La mission confiée à l’agence de scénographie 47 Nord avec Olwen Gaucher vise à finaliser la conception artistique et technique des stations du parcours.

Portraits des passeurs de mémoire

Screenshot
Screenshot

Le projet audiovisuel « Passeurs de Mémoire » vise à conserver la mémoire locale sur l’histoire maritime de Binic, en interrogeant différentes personnalités de la commune. L’objectif ? Explorer les 6 thématiques abordées dans le parcours d’interprétation au travers de quelques portraits. Ces vidéos seront partagées avec le plus grand nombre par un accès QR code sur le parcours ou un visionnage en ligne.

Ce projet de captation et montage vidéo a été confié à la Coopérative ESKEMM FILM et la réalisatrice Clara-Luce Pueyo avec un objectif de 6 courts métrages de 6 minutes.

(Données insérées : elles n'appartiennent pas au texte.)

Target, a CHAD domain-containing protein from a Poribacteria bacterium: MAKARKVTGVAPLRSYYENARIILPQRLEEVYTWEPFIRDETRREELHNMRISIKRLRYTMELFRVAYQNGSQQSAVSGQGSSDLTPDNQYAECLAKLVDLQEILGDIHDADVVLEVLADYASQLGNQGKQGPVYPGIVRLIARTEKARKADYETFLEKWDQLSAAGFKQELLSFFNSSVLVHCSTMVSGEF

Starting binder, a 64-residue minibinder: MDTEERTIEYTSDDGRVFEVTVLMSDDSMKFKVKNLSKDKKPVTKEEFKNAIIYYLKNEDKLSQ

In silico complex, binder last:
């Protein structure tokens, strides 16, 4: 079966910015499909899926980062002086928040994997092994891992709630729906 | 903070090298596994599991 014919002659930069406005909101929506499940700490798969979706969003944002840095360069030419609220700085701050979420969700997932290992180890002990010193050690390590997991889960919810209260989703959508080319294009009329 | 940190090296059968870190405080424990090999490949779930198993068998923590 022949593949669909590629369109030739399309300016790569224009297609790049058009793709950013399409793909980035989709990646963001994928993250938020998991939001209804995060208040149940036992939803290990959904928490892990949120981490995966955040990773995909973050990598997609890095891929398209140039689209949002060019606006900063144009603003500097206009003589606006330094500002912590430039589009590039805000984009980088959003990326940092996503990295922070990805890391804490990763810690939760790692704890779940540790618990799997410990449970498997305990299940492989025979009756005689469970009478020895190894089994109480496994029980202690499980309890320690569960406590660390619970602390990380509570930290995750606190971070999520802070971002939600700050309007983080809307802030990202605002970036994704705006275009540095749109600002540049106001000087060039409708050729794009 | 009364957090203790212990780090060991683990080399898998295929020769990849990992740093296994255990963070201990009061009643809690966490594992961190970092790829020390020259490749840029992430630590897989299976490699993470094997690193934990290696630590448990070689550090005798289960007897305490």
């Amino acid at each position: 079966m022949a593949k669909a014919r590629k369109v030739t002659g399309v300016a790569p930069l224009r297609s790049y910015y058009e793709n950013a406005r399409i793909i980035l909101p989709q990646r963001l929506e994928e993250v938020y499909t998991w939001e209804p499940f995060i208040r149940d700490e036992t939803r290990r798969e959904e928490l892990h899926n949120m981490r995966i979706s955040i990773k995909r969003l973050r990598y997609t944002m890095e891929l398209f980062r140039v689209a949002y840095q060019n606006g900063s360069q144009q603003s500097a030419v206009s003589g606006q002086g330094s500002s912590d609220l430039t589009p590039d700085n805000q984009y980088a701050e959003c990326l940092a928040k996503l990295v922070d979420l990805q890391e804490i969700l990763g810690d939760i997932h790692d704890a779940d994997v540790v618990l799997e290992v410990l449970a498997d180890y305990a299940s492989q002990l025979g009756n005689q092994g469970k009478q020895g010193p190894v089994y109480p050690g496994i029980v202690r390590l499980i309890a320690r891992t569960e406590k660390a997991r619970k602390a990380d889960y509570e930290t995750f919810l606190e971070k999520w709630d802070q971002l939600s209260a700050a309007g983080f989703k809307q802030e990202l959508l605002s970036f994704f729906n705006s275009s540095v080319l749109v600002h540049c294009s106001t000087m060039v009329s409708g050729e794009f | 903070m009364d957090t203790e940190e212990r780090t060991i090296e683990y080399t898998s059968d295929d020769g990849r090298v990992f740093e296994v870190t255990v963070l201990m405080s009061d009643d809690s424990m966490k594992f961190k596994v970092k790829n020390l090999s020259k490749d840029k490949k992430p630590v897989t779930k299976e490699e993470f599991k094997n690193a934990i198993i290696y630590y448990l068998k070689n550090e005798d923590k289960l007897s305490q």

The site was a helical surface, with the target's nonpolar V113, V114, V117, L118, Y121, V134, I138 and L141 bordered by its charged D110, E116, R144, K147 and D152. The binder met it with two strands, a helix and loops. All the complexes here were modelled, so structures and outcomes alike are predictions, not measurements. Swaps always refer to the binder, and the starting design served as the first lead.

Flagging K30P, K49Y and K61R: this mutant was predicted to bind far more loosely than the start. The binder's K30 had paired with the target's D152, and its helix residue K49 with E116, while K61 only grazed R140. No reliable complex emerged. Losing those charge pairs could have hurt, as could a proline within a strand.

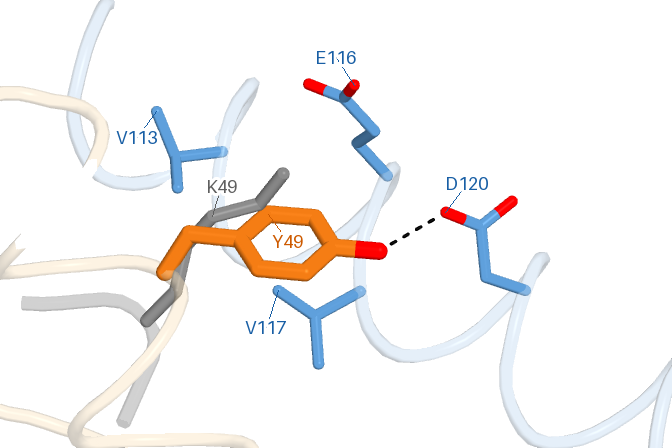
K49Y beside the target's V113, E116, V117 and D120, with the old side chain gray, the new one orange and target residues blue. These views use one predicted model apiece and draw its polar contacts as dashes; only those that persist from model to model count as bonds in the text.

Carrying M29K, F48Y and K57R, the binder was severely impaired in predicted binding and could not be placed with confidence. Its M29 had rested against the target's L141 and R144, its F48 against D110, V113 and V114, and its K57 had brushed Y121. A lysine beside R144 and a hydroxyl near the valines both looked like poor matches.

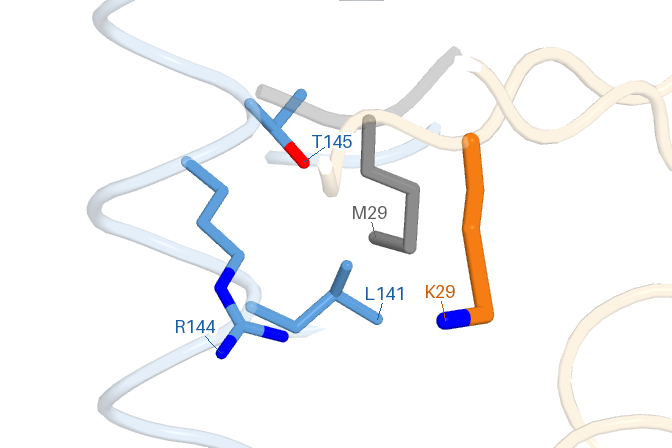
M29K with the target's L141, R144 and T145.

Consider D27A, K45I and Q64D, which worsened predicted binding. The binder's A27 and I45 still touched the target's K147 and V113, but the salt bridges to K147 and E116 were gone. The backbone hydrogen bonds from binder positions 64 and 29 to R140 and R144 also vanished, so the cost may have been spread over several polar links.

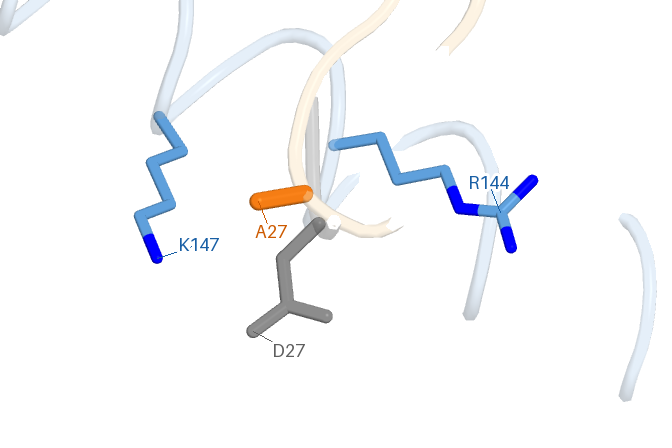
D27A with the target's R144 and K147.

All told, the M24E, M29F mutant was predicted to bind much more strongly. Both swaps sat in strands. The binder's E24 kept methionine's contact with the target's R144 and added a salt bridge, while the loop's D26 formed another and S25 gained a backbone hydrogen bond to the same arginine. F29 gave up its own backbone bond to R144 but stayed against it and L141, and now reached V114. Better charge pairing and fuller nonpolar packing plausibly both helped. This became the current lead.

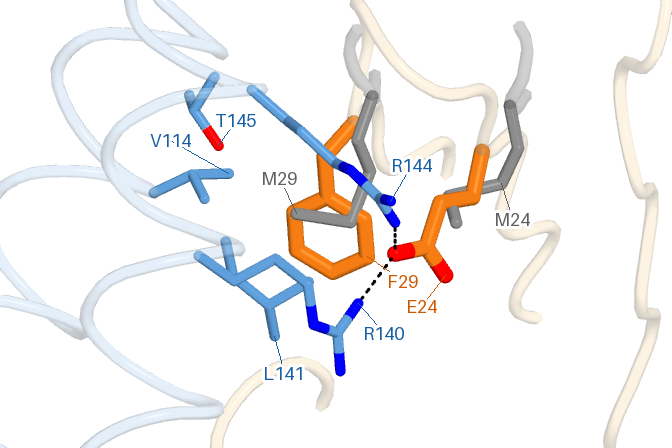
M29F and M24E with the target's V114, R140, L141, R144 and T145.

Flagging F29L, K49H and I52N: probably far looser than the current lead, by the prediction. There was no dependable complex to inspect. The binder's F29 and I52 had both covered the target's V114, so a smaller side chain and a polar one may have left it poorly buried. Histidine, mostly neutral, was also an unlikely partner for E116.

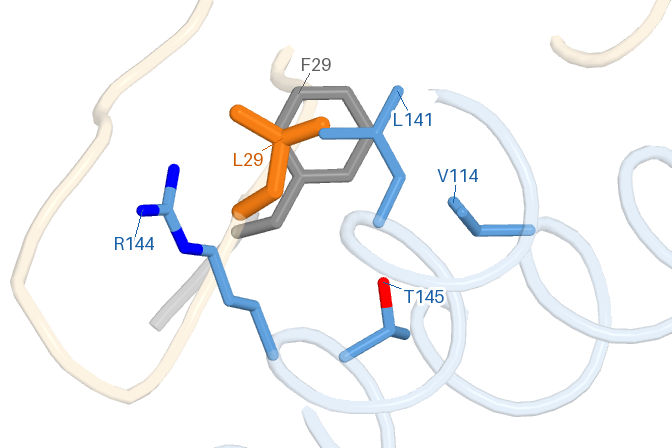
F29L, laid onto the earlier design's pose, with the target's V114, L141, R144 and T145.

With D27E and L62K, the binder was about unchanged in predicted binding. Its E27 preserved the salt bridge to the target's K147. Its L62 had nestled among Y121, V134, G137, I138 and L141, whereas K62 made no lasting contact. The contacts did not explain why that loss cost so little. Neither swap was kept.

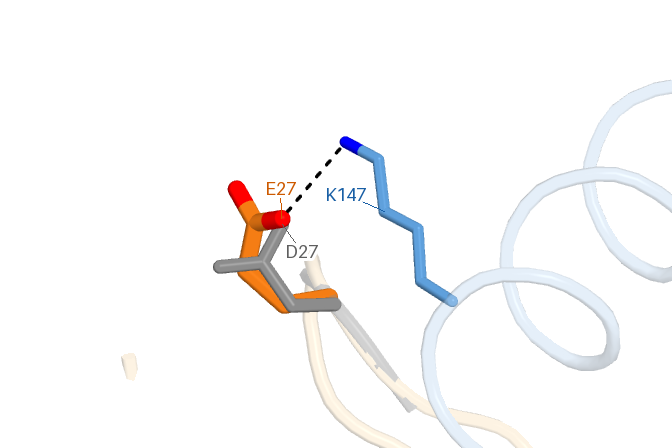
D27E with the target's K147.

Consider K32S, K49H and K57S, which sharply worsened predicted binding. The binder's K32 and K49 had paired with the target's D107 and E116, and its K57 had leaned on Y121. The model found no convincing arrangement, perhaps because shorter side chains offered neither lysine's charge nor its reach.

Conception du parcours d’interprétation

Une dizaine de stations, ont été sélectionnées à partir de l’inventaire des lieux et du potentiel d’exposition sur l’espace public afin d’initier le public à l’histoire maritime :

  • Une famille d’armateurs
  • La campagne de pêche
  • Le chantier naval
  • L’avitaillement des navires
  • Les voiliers de pêche
  • La pêche d’hier à aujourd’hui
  • Les récits de voyage
  • Les conditions de vie à bord
  • La dévotion des gens de mer
  • Le cimetière maritime

Différentes situations ont ainsi été envisagées :

  1. Une valorisation classique de lieux patrimoniaux publics faciles d’accès (espaces du port, église, cimetière).
  2. Des espaces scénographiés, sur l’espace public exprimant l’histoire, les technologies passées, les récits de navigation pour rendre acteur le visiteur du parcours (famille d’armateur, campagne de pêche.
  3. L’intégration d’une structure partenaire, pour l’hébergement d’une station dans leurs locaux afin de créer un lieu de transmission du patrimoine (le pôle nautique).

Séquençage du projet

Plusieurs étapes ont permis la mise en place du projet :

  • 2021 : démarrage du collectage (durée effective : 3 mois et ½). Rencontres multiples, collectages et enregistrements.
  • 2022 : esquisse du parcours (7 mois de juin à déc). Inventaire des espaces, synthèse patrimoniale, appropriation historique, scénario général de parcours, esquisse des stations, rencontre avec les partenaires, traitement des enregistrements, évaluation budgétaire.
  • 2023 : mission des prestataires (durée estimée : 1 an) : communication, vidéos, et scénographie, soumission du projet et accord de subvention des Fonds européen pour les affaires maritimes, la pêche et l’aquaculture (FEAMPA).
  • 2024-2025-2026 : finalisation, lancement de l’appel d’offre de réalisation, mise en œuvre du chantier.